The number of private vaccination sites will need to be ramped-up aggressively in the coming weeks if South Africa is to reach the daily inoculation tempo of 192 000 required by the start of June to position the country to consume the millions of vaccine doses that have been secured for its phased mass vaccine roll-out.
On May 17, South Africa kicked-off phase two of its campaign, which is geared towards vaccinating 5.4-million people over 60 before mid-winter, as well as those health workers not covered during the phase one Sisonke trial.
During the first four days of the roll-out, only 22 private sites were initially accredited to support the 155 registered public sites and it is estimated that the public sites administered about 75% of the initial 117 000 phase-two doses.
Business for South Africa’s Martin Kingston said on Friday that work was under way to ensure that there were sufficient sites to match the supply of vaccine, with large batches of between 325 000 and 636 000 Pfizer-BioNTech doses arriving weekly until the end of June and with a further three-million of Johnson & Johnson’s (J&J’s) Janssen doses expected to follow in late May and June.
The delivery of the J&J vaccine has been delayed following a contamination incident at a manufacturing facility in Baltimore, in the US, which spoiled 15-million doses.
“To consume this supply over the coming six weeks would require a daily capacity of 192 000 vaccinations,” Kingston noted, adding that various private entities – including general practitioners, pharmacies, hospitals, medical schemes and large private employers – were committing resources to improve coverage.

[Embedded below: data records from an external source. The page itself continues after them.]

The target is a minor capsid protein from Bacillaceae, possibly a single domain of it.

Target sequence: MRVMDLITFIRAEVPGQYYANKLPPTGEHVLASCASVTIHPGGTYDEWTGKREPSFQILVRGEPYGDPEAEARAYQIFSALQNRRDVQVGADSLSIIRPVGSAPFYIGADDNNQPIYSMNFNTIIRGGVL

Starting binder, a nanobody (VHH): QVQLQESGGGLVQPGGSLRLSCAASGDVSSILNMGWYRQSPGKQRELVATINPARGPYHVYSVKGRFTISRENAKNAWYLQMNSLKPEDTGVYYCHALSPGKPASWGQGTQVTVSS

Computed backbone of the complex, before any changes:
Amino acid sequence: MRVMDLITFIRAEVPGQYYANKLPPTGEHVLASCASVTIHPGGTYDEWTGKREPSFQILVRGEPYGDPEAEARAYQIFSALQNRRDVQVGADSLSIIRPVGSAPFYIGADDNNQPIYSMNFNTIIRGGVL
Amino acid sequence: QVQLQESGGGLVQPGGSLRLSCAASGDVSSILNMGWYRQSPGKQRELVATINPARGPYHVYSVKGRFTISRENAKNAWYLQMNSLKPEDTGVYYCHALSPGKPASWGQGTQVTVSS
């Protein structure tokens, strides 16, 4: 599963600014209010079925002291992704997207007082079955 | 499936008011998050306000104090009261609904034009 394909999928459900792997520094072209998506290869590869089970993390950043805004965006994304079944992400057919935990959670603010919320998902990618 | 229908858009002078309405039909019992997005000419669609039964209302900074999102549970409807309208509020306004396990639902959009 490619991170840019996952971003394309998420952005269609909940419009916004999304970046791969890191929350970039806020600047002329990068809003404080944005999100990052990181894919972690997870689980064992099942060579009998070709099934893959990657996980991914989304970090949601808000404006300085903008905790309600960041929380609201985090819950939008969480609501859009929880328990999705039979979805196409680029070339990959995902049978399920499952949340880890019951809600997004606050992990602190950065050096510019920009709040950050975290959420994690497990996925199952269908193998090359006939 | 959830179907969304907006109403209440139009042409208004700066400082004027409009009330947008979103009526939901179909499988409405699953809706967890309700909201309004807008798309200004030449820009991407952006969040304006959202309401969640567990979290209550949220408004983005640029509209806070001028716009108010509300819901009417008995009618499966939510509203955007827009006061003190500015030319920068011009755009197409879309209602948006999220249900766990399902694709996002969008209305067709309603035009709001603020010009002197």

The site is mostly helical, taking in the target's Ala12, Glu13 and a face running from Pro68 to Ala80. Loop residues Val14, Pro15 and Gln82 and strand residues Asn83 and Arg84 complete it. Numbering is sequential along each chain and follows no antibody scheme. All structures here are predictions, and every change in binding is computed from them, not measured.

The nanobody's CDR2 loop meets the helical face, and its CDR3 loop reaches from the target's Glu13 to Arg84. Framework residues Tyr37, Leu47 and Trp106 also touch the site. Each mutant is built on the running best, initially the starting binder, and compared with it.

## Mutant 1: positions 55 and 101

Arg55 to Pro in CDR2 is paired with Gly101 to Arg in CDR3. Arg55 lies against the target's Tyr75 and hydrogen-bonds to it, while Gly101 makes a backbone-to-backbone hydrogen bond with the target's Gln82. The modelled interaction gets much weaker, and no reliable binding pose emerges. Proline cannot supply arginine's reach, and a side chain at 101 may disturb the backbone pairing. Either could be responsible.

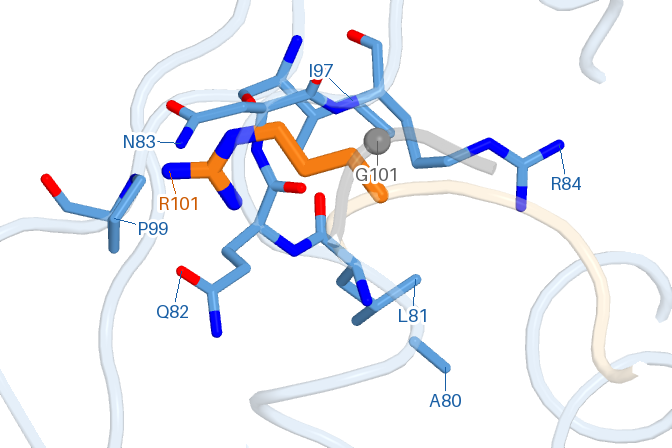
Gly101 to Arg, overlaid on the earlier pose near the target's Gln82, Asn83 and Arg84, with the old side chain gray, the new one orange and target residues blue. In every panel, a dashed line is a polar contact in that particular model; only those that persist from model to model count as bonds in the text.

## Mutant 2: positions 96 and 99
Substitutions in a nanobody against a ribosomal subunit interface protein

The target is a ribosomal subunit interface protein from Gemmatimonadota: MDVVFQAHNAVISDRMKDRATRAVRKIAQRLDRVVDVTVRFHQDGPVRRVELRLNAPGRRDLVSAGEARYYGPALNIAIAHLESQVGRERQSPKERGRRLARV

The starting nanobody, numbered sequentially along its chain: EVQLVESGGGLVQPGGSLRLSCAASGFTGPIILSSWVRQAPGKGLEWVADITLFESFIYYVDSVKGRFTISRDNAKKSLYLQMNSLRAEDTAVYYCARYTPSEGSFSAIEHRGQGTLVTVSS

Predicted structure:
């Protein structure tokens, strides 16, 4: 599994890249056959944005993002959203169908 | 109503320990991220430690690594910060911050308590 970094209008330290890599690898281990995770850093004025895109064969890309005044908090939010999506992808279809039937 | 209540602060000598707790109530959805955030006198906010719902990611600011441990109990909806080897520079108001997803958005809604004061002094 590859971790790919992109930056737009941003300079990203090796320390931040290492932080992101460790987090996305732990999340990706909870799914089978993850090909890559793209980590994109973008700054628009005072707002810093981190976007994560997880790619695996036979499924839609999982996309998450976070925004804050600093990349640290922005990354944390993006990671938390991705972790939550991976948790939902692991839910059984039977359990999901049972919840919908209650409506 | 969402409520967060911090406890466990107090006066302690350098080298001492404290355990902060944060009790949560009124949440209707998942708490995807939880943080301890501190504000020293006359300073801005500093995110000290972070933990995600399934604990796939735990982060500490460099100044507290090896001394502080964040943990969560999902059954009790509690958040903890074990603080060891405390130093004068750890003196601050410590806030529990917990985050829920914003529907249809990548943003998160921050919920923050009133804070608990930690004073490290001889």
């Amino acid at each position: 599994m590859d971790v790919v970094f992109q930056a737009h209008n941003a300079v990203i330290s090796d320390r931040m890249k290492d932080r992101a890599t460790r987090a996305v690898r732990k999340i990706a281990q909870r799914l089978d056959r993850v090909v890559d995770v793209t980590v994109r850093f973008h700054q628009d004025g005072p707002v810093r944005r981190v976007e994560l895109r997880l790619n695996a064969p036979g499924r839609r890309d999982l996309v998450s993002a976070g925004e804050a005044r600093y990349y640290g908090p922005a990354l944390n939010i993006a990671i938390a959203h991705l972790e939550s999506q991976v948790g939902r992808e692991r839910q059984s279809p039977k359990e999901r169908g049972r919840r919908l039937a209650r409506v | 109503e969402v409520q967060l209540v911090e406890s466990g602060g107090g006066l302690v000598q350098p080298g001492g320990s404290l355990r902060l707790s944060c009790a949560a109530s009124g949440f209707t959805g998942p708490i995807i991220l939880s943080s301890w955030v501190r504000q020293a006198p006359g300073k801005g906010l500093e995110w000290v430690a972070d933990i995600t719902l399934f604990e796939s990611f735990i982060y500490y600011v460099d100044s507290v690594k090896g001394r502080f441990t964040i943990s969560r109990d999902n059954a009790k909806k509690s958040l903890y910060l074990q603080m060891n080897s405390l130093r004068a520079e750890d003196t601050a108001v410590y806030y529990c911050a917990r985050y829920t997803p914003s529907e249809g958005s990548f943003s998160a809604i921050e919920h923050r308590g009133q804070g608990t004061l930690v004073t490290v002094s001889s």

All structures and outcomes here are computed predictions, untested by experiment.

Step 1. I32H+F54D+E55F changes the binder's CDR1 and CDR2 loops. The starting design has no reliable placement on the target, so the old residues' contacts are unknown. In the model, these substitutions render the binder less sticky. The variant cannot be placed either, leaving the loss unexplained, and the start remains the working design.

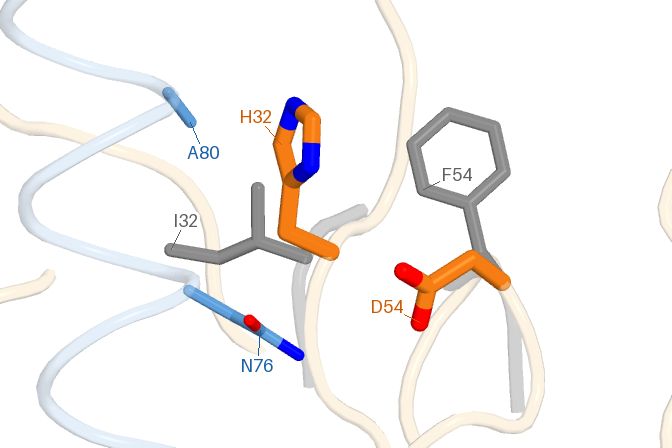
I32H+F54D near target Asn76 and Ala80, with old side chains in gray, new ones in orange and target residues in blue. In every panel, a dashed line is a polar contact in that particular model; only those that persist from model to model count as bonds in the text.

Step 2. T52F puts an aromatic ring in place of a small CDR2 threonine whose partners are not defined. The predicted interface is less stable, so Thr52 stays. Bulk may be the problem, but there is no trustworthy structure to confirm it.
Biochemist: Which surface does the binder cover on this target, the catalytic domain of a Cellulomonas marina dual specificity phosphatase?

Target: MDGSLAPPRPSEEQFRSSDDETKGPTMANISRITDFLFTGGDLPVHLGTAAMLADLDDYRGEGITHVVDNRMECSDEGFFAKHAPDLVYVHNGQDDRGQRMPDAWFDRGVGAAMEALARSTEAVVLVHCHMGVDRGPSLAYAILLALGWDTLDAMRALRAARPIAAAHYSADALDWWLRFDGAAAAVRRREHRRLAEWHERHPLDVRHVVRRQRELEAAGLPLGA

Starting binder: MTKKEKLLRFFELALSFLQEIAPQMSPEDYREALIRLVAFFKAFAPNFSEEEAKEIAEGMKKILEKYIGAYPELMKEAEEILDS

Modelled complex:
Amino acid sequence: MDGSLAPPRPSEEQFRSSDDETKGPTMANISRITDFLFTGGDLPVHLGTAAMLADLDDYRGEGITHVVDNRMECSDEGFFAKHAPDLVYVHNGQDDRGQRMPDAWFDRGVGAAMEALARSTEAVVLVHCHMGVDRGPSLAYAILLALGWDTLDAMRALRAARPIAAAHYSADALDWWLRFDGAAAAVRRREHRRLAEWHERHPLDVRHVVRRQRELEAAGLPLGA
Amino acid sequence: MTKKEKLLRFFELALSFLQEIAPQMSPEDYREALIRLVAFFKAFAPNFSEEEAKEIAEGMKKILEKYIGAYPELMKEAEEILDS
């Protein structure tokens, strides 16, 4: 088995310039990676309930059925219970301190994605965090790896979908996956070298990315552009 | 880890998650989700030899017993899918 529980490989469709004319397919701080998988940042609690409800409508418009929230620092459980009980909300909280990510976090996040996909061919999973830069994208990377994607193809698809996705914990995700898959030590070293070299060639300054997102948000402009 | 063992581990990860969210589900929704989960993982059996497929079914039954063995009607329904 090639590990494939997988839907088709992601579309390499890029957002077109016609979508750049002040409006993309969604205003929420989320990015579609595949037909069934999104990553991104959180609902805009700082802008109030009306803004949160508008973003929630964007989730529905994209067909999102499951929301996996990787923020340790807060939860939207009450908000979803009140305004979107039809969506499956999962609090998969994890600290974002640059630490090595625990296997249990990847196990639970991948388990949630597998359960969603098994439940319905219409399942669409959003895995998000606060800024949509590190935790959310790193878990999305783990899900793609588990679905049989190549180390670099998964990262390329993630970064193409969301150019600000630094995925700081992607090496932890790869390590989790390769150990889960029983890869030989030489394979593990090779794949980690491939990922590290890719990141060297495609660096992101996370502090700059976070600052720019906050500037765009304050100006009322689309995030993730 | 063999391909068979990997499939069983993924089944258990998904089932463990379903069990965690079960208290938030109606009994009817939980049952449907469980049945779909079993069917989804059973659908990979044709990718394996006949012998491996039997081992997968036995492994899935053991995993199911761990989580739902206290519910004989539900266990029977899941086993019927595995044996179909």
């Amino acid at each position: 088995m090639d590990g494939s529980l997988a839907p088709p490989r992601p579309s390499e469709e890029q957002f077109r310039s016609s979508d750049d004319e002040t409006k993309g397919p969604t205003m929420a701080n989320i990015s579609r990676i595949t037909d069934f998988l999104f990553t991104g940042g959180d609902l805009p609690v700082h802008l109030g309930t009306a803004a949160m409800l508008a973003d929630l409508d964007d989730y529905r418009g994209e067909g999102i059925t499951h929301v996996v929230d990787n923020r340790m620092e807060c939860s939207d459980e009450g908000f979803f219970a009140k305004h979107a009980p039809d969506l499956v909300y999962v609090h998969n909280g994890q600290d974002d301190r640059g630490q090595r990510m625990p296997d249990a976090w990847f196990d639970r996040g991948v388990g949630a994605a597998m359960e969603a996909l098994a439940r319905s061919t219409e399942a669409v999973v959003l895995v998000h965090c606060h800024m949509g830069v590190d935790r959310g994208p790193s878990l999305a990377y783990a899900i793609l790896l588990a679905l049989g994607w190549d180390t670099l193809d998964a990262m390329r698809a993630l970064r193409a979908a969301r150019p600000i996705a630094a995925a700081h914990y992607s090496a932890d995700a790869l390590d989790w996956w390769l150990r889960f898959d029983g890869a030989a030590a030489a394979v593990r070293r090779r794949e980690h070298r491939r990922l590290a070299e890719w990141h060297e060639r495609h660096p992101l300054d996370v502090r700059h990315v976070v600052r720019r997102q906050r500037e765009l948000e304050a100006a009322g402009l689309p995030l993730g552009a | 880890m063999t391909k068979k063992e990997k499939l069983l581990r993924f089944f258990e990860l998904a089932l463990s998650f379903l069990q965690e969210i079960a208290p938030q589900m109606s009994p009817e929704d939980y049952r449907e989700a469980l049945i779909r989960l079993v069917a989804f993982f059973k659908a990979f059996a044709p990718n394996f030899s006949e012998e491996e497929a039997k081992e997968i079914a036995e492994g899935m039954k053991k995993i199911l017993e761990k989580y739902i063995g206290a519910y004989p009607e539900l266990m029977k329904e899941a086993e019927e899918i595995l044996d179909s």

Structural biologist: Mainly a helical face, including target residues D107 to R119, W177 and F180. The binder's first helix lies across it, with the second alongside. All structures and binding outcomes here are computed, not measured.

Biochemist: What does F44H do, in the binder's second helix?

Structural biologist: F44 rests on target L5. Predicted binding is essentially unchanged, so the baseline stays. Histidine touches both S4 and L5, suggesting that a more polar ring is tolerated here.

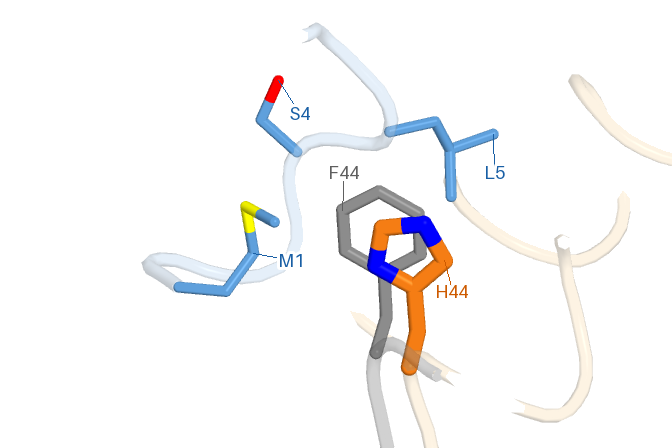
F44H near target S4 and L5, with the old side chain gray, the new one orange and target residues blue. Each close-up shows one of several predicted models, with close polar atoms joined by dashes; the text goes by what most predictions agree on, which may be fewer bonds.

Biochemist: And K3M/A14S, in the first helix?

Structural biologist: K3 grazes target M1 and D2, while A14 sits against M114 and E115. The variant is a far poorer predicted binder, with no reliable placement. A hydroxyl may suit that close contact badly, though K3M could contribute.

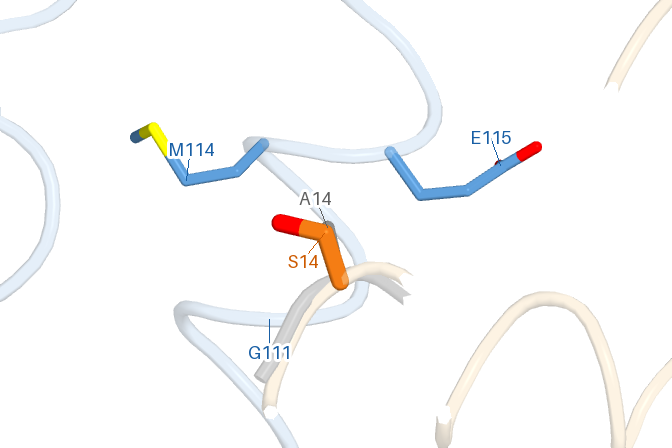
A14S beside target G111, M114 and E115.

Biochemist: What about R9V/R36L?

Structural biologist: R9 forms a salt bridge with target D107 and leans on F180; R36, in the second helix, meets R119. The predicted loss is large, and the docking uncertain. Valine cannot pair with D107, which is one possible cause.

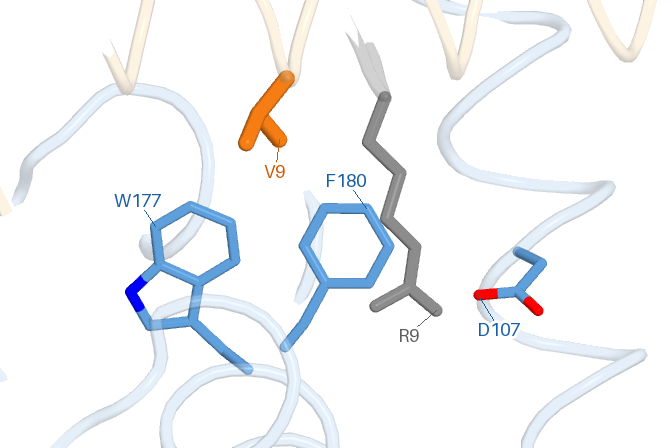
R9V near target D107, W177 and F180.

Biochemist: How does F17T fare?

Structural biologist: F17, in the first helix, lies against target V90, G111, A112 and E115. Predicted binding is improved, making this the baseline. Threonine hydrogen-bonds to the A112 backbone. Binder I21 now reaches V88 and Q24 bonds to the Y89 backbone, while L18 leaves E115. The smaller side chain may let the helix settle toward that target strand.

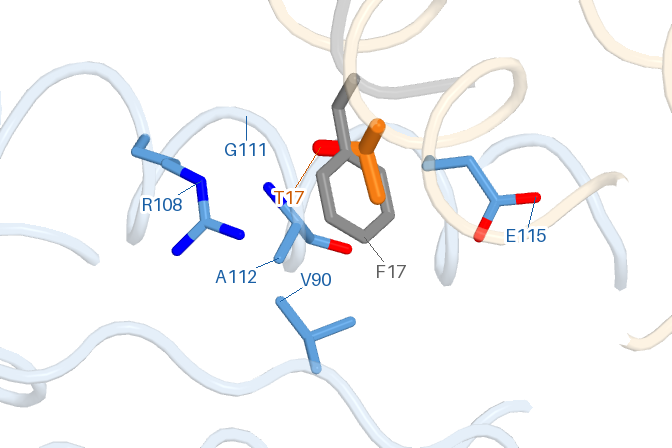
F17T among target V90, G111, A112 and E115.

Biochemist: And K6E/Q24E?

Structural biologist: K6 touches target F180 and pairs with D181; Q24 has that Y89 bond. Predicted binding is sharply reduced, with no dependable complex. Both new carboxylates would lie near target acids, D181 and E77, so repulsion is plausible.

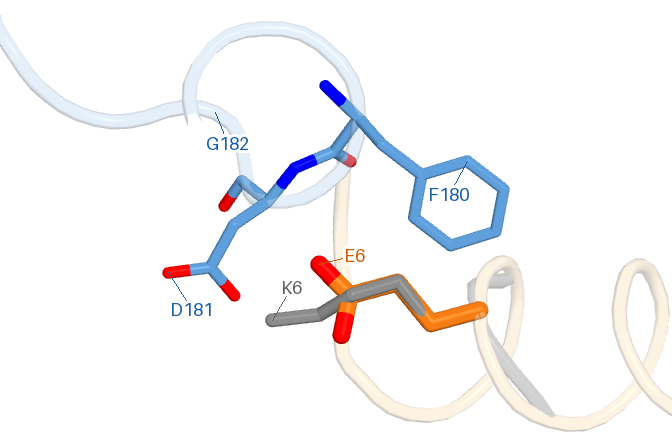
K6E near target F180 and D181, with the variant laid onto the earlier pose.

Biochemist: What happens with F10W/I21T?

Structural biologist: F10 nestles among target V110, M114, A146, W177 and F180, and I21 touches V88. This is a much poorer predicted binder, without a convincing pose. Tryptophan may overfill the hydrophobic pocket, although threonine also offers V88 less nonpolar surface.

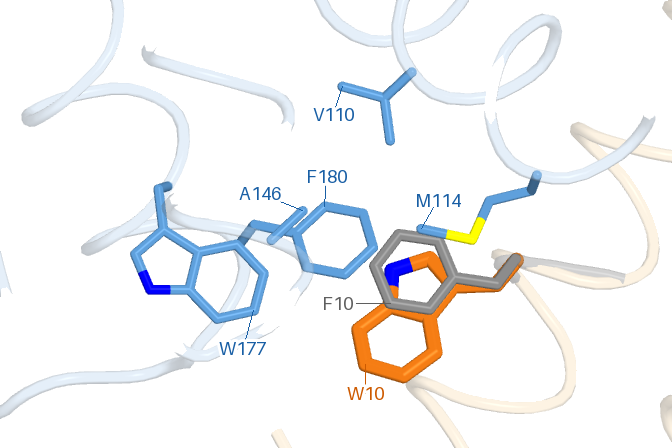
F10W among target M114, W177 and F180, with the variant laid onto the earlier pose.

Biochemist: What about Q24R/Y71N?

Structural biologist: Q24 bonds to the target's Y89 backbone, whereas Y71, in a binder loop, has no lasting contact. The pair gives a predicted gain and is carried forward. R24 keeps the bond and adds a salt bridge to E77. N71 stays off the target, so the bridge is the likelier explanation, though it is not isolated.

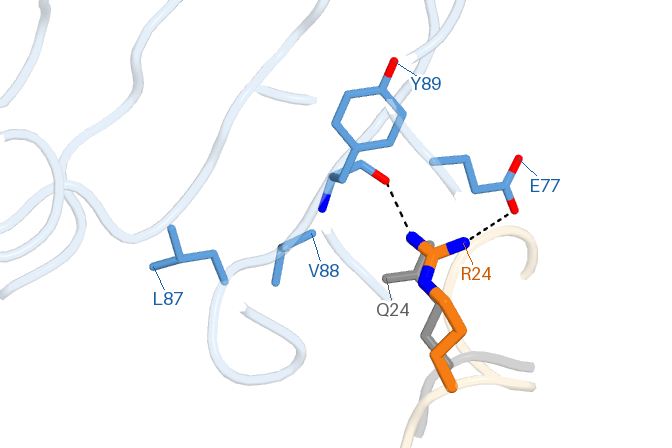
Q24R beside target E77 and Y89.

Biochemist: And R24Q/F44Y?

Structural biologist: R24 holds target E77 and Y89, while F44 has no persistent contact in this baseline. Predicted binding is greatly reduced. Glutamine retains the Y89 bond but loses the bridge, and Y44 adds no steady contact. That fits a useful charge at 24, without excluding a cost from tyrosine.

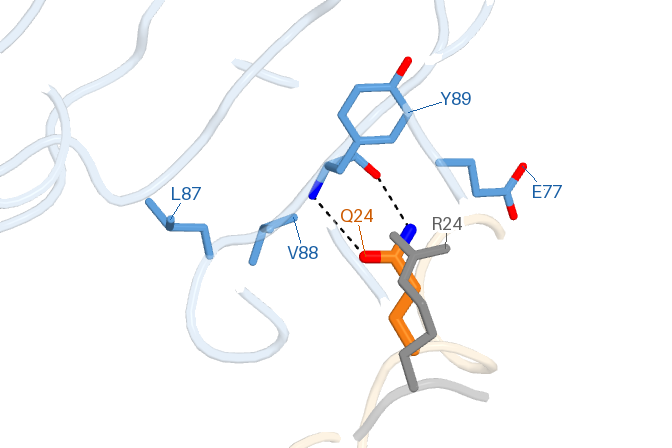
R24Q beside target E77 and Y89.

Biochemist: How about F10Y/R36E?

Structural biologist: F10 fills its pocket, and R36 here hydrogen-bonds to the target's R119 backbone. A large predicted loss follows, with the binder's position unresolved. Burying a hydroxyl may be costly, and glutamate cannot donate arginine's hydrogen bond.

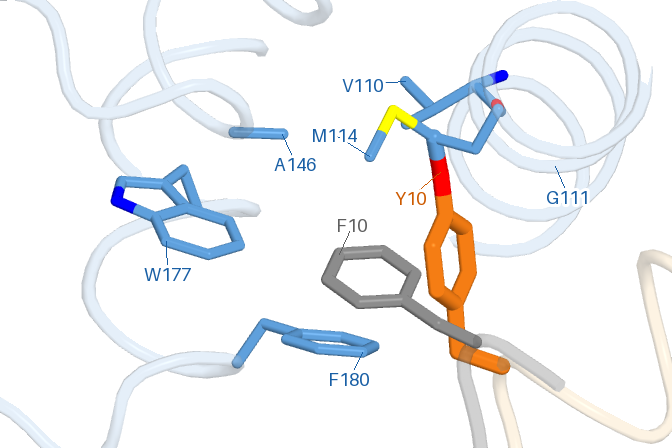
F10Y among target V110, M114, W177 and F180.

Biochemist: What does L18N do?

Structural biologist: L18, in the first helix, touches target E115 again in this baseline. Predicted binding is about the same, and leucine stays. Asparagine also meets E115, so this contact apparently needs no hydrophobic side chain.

The number of sites was due to increase to over 200 in the second week of the roll-out, while the registration and curation process for establishing both workplace and mass vaccination sites was said to be accelerating.
The process of accrediting sites, including sites at mining and industrial enterprises with in-house occupational health services, had been streamlined and thousands of applications had either been processed or were currently being processed.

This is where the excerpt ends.